-- To do --
The count of lines below that include the string "with" is the whole answer; write it alone.

-- Study material --
◇ ◇ ◇ ◇
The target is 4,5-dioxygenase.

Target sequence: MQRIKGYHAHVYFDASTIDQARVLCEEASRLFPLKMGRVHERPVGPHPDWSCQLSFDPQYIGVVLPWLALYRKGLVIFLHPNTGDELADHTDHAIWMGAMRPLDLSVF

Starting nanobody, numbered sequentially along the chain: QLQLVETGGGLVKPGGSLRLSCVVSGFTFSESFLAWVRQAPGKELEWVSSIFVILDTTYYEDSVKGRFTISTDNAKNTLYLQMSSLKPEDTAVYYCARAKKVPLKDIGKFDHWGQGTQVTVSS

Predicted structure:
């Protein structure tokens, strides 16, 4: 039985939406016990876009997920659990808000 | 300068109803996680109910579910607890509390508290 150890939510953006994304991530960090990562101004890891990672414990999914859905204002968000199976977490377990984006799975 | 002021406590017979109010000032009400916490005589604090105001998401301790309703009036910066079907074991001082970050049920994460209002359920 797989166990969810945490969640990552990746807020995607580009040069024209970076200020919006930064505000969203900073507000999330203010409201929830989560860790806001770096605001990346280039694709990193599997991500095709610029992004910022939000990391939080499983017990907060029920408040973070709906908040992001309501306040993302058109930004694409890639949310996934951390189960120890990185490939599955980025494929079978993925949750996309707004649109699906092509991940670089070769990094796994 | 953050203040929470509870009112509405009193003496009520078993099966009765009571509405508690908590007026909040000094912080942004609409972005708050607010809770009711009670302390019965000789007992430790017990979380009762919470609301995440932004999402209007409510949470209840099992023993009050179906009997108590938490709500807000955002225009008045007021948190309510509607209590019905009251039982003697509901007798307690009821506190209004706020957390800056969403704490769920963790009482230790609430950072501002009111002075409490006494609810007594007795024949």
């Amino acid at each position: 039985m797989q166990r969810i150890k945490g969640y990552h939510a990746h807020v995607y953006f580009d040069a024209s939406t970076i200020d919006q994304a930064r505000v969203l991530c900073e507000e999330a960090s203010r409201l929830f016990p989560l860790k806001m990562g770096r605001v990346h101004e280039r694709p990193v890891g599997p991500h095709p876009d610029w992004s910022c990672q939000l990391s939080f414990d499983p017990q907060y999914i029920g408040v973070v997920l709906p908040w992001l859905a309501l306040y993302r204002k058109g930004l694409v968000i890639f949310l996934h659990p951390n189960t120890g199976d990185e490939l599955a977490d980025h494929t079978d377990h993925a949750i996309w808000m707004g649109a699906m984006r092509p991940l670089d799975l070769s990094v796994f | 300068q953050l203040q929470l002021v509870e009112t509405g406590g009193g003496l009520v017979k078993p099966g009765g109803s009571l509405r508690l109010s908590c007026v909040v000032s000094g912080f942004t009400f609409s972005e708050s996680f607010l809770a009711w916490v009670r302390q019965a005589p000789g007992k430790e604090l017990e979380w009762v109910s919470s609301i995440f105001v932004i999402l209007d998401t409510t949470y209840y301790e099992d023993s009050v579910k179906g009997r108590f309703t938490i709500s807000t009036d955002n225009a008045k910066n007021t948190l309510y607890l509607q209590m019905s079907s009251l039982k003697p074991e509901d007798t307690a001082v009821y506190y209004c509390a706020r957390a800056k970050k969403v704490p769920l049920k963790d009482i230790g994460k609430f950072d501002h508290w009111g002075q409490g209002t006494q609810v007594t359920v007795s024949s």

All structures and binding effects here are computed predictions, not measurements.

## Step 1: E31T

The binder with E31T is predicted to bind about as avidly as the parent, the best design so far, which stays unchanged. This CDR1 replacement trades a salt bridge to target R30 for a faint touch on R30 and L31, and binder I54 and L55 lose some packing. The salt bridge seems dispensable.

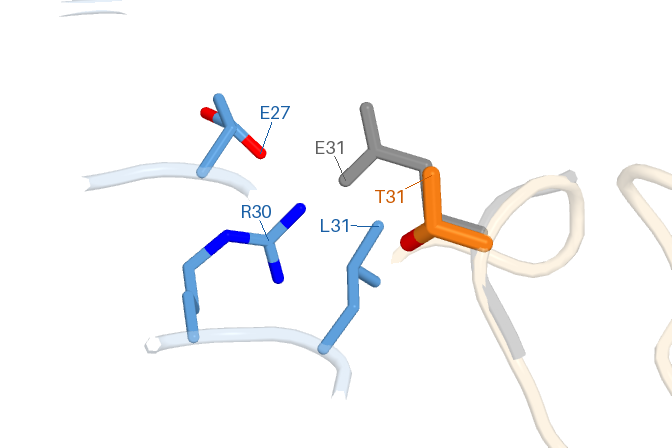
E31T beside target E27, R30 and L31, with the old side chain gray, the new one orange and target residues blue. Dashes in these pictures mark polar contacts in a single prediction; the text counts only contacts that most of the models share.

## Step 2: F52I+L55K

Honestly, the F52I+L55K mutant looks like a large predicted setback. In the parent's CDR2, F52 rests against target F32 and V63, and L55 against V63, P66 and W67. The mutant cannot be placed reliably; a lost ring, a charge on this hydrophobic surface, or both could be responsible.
◇ ◇ ◇ ◇
-- Output for this exercise --
2